▶ [Supplied data]:
-- Opening Marker --

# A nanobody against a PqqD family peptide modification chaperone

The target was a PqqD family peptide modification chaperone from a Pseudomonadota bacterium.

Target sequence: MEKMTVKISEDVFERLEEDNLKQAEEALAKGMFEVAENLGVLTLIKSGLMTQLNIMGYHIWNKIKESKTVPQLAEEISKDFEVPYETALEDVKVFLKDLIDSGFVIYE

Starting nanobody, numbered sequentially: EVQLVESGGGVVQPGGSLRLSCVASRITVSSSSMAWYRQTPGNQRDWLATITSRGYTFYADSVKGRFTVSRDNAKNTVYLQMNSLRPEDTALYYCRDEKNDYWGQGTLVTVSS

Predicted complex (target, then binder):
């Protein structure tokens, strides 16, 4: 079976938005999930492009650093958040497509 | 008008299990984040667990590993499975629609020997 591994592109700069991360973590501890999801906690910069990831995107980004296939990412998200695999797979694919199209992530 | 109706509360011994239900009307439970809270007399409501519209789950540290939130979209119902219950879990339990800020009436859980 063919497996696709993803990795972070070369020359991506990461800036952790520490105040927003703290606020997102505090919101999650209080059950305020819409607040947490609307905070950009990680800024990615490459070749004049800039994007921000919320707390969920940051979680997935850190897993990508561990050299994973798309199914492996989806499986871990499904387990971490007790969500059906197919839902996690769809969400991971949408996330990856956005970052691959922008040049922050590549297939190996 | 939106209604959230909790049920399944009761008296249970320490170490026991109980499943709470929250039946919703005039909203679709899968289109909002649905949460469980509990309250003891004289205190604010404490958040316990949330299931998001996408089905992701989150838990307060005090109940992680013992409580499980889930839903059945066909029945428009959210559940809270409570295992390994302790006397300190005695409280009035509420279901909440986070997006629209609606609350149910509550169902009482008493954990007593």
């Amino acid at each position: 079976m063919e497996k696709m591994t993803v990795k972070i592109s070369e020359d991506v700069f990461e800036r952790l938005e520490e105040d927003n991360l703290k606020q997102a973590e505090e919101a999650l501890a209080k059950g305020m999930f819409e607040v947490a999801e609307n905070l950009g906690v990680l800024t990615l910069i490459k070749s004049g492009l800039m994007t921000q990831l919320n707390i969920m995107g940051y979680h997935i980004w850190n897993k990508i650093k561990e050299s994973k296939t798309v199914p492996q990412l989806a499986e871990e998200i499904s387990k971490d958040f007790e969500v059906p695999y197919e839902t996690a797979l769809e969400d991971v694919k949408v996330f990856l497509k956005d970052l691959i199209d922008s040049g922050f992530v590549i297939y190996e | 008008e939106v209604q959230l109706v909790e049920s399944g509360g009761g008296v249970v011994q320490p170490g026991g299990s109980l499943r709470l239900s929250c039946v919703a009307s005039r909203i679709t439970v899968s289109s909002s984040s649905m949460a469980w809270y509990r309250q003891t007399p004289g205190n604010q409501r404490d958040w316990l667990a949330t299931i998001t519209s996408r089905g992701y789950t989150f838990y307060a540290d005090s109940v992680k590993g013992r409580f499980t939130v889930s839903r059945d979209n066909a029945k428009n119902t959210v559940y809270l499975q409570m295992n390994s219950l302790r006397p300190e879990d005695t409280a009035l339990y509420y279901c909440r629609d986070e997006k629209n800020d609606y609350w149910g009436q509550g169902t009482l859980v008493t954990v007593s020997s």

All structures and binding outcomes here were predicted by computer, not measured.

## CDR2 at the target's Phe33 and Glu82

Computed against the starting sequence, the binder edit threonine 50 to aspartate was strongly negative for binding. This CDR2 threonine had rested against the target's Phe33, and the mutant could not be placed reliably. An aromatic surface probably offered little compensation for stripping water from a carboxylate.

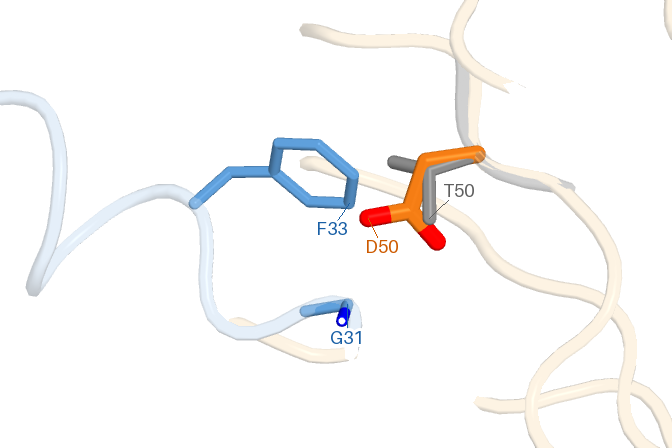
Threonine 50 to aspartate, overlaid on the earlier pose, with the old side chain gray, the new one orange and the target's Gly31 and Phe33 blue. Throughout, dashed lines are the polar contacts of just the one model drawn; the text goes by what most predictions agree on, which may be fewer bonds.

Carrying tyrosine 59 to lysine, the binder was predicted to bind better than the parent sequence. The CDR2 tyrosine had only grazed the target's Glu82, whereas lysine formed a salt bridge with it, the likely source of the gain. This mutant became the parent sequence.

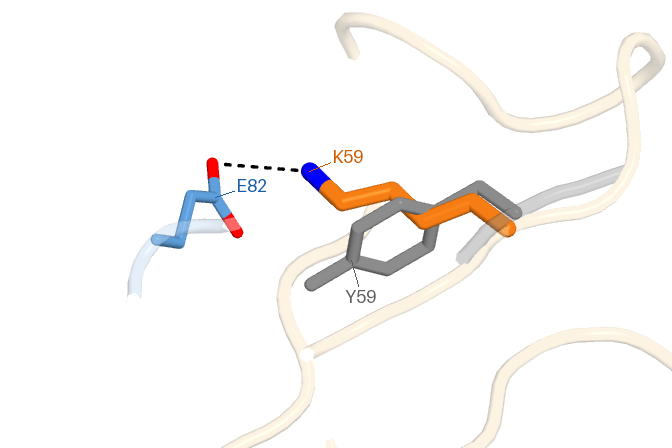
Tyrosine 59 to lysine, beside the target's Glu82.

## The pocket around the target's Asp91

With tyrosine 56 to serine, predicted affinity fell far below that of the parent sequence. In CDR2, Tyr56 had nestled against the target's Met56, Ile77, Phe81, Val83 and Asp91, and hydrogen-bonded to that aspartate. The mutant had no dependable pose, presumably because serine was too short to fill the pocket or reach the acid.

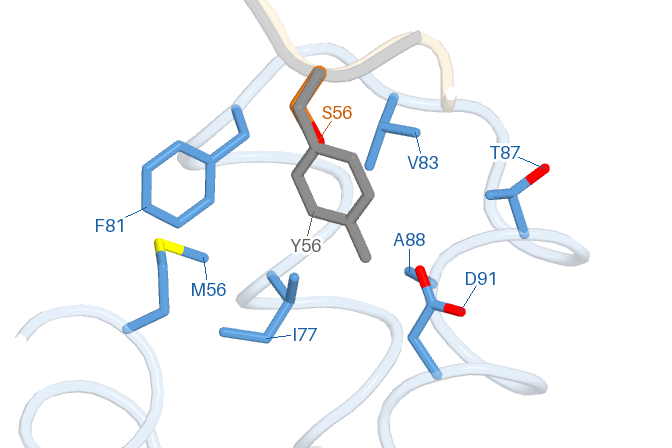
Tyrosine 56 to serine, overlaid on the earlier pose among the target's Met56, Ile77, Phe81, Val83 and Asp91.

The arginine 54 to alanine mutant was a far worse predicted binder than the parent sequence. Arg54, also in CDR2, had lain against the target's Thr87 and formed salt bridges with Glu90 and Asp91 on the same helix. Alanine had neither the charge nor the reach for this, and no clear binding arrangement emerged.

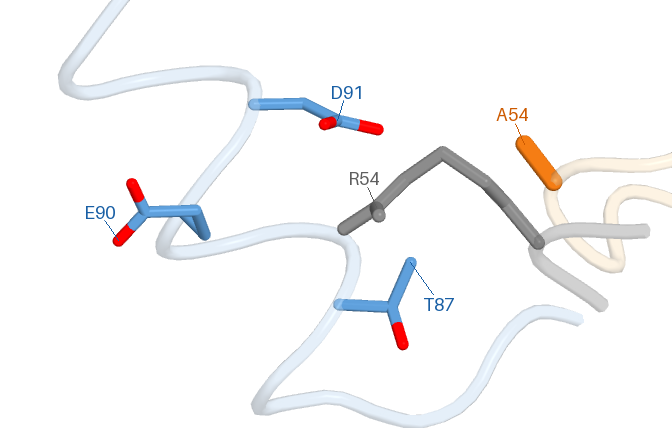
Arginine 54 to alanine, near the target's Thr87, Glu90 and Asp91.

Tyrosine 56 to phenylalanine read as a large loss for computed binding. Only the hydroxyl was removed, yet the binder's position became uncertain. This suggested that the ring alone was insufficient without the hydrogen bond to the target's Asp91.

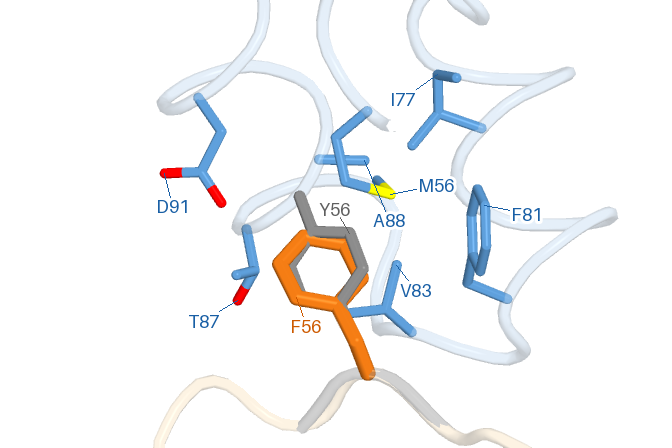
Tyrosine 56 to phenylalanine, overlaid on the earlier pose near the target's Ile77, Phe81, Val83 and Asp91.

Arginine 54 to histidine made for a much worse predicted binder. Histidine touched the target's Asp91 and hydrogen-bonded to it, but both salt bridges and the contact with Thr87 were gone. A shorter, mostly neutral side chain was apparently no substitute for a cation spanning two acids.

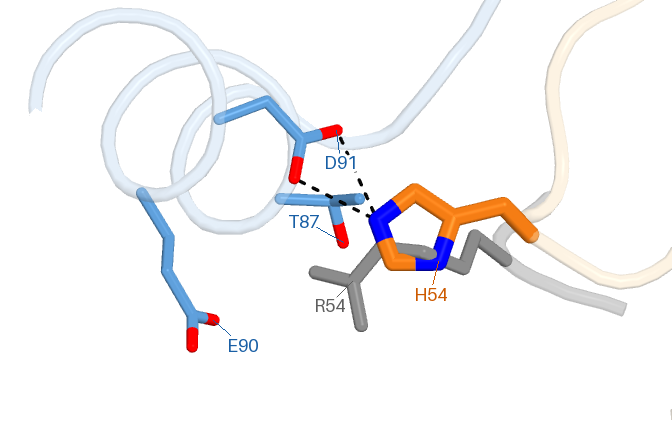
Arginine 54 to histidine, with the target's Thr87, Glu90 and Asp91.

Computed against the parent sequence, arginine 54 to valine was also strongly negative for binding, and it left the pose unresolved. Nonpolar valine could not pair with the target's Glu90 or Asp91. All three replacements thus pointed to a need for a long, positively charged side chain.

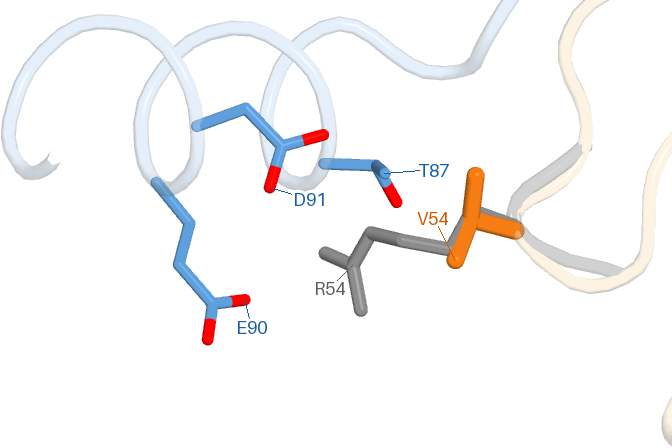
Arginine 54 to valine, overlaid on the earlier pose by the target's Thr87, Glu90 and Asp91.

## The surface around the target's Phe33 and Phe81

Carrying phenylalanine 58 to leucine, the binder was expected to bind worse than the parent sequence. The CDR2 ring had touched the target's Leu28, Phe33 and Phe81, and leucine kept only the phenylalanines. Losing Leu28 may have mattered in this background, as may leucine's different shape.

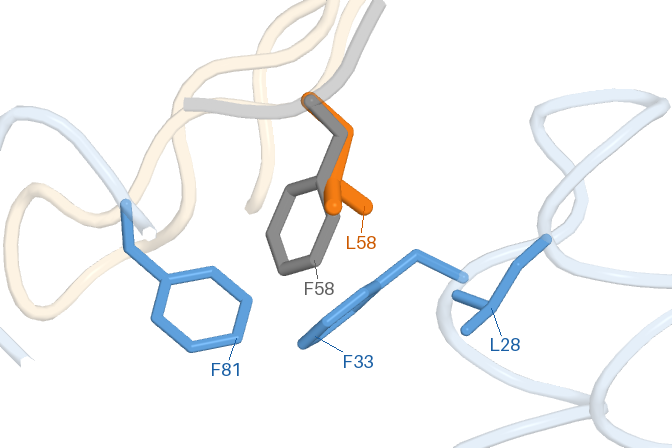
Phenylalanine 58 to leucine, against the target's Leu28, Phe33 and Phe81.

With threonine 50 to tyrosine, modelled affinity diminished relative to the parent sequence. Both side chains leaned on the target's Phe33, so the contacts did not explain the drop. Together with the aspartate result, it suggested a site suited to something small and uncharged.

-- Closing Marker --

What you produce must match the listing word for word, with no images in it.

# A nanobody against a PqqD family peptide modification chaperone

The target was a PqqD family peptide modification chaperone from a Pseudomonadota bacterium.

Target sequence: MEKMTVKISEDVFERLEEDNLKQAEEALAKGMFEVAENLGVLTLIKSGLMTQLNIMGYHIWNKIKESKTVPQLAEEISKDFEVPYETALEDVKVFLKDLIDSGFVIYE

Starting nanobody, numbered sequentially: EVQLVESGGGVVQPGGSLRLSCVASRITVSSSSMAWYRQTPGNQRDWLATITSRGYTFYADSVKGRFTVSRDNAKNTVYLQMNSLRPEDTALYYCRDEKNDYWGQGTLVTVSS

Predicted complex (target, then binder):
């Protein structure tokens, strides 16, 4: 079976938005999930492009650093958040497509 | 008008299990984040667990590993499975629609020997 591994592109700069991360973590501890999801906690910069990831995107980004296939990412998200695999797979694919199209992530 | 109706509360011994239900009307439970809270007399409501519209789950540290939130979209119902219950879990339990800020009436859980 063919497996696709993803990795972070070369020359991506990461800036952790520490105040927003703290606020997102505090919101999650209080059950305020819409607040947490609307905070950009990680800024990615490459070749004049800039994007921000919320707390969920940051979680997935850190897993990508561990050299994973798309199914492996989806499986871990499904387990971490007790969500059906197919839902996690769809969400991971949408996330990856956005970052691959922008040049922050590549297939190996 | 939106209604959230909790049920399944009761008296249970320490170490026991109980499943709470929250039946919703005039909203679709899968289109909002649905949460469980509990309250003891004289205190604010404490958040316990949330299931998001996408089905992701989150838990307060005090109940992680013992409580499980889930839903059945066909029945428009959210559940809270409570295992390994302790006397300190005695409280009035509420279901909440986070997006629209609606609350149910509550169902009482008493954990007593």
């Amino acid at each position: 079976m063919e497996k696709m591994t993803v990795k972070i592109s070369e020359d991506v700069f990461e800036r952790l938005e520490e105040d927003n991360l703290k606020q997102a973590e505090e919101a999650l501890a209080k059950g305020m999930f819409e607040v947490a999801e609307n905070l950009g906690v990680l800024t990615l910069i490459k070749s004049g492009l800039m994007t921000q990831l919320n707390i969920m995107g940051y979680h997935i980004w850190n897993k990508i650093k561990e050299s994973k296939t798309v199914p492996q990412l989806a499986e871990e998200i499904s387990k971490d958040f007790e969500v059906p695999y197919e839902t996690a797979l769809e969400d991971v694919k949408v996330f990856l497509k956005d970052l691959i199209d922008s040049g922050f992530v590549i297939y190996e | 008008e939106v209604q959230l109706v909790e049920s399944g509360g009761g008296v249970v011994q320490p170490g026991g299990s109980l499943r709470l239900s929250c039946v919703a009307s005039r909203i679709t439970v899968s289109s909002s984040s649905m949460a469980w809270y509990r309250q003891t007399p004289g205190n604010q409501r404490d958040w316990l667990a949330t299931i998001t519209s996408r089905g992701y789950t989150f838990y307060a540290d005090s109940v992680k590993g013992r409580f499980t939130v889930s839903r059945d979209n066909a029945k428009n119902t959210v559940y809270l499975q409570m295992n390994s219950l302790r006397p300190e879990d005695t409280a009035l339990y509420y279901c909440r629609d986070e997006k629209n800020d609606y609350w149910g009436q509550g169902t009482l859980v008493t954990v007593s020997s």

All structures and binding outcomes here were predicted by computer, not measured.

## CDR2 at the target's Phe33 and Glu82

Computed against the starting sequence, the binder edit threonine 50 to aspartate was strongly negative for binding. This CDR2 threonine had rested against the target's Phe33, and the mutant could not be placed reliably. An aromatic surface probably offered little compensation for stripping water from a carboxylate.

Threonine 50 to aspartate, overlaid on the earlier pose, with the old side chain gray, the new one orange and the target's Gly31 and Phe33 blue. Throughout, dashed lines are the polar contacts of just the one model drawn; the text goes by what most predictions agree on, which may be fewer bonds.

Carrying tyrosine 59 to lysine, the binder was predicted to bind better than the parent sequence. The CDR2 tyrosine had only grazed the target's Glu82, whereas lysine formed a salt bridge with it, the likely source of the gain. This mutant became the parent sequence.

Tyrosine 59 to lysine, beside the target's Glu82.

## The pocket around the target's Asp91

With tyrosine 56 to serine, predicted affinity fell far below that of the parent sequence. In CDR2, Tyr56 had nestled against the target's Met56, Ile77, Phe81, Val83 and Asp91, and hydrogen-bonded to that aspartate. The mutant had no dependable pose, presumably because serine was too short to fill the pocket or reach the acid.

Tyrosine 56 to serine, overlaid on the earlier pose among the target's Met56, Ile77, Phe81, Val83 and Asp91.

The arginine 54 to alanine mutant was a far worse predicted binder than the parent sequence. Arg54, also in CDR2, had lain against the target's Thr87 and formed salt bridges with Glu90 and Asp91 on the same helix. Alanine had neither the charge nor the reach for this, and no clear binding arrangement emerged.

Arginine 54 to alanine, near the target's Thr87, Glu90 and Asp91.

Tyrosine 56 to phenylalanine read as a large loss for computed binding. Only the hydroxyl was removed, yet the binder's position became uncertain. This suggested that the ring alone was insufficient without the hydrogen bond to the target's Asp91.

Tyrosine 56 to phenylalanine, overlaid on the earlier pose near the target's Ile77, Phe81, Val83 and Asp91.

Arginine 54 to histidine made for a much worse predicted binder. Histidine touched the target's Asp91 and hydrogen-bonded to it, but both salt bridges and the contact with Thr87 were gone. A shorter, mostly neutral side chain was apparently no substitute for a cation spanning two acids.

Arginine 54 to histidine, with the target's Thr87, Glu90 and Asp91.

Computed against the parent sequence, arginine 54 to valine was also strongly negative for binding, and it left the pose unresolved. Nonpolar valine could not pair with the target's Glu90 or Asp91. All three replacements thus pointed to a need for a long, positively charged side chain.

Arginine 54 to valine, overlaid on the earlier pose by the target's Thr87, Glu90 and Asp91.

## The surface around the target's Phe33 and Phe81

Carrying phenylalanine 58 to leucine, the binder was expected to bind worse than the parent sequence. The CDR2 ring had touched the target's Leu28, Phe33 and Phe81, and leucine kept only the phenylalanines. Losing Leu28 may have mattered in this background, as may leucine's different shape.

Phenylalanine 58 to leucine, against the target's Leu28, Phe33 and Phe81.

With threonine 50 to tyrosine, modelled affinity diminished relative to the parent sequence. Both side chains leaned on the target's Phe33, so the contacts did not explain the drop. Together with the aspartate result, it suggested a site suited to something small and uncharged.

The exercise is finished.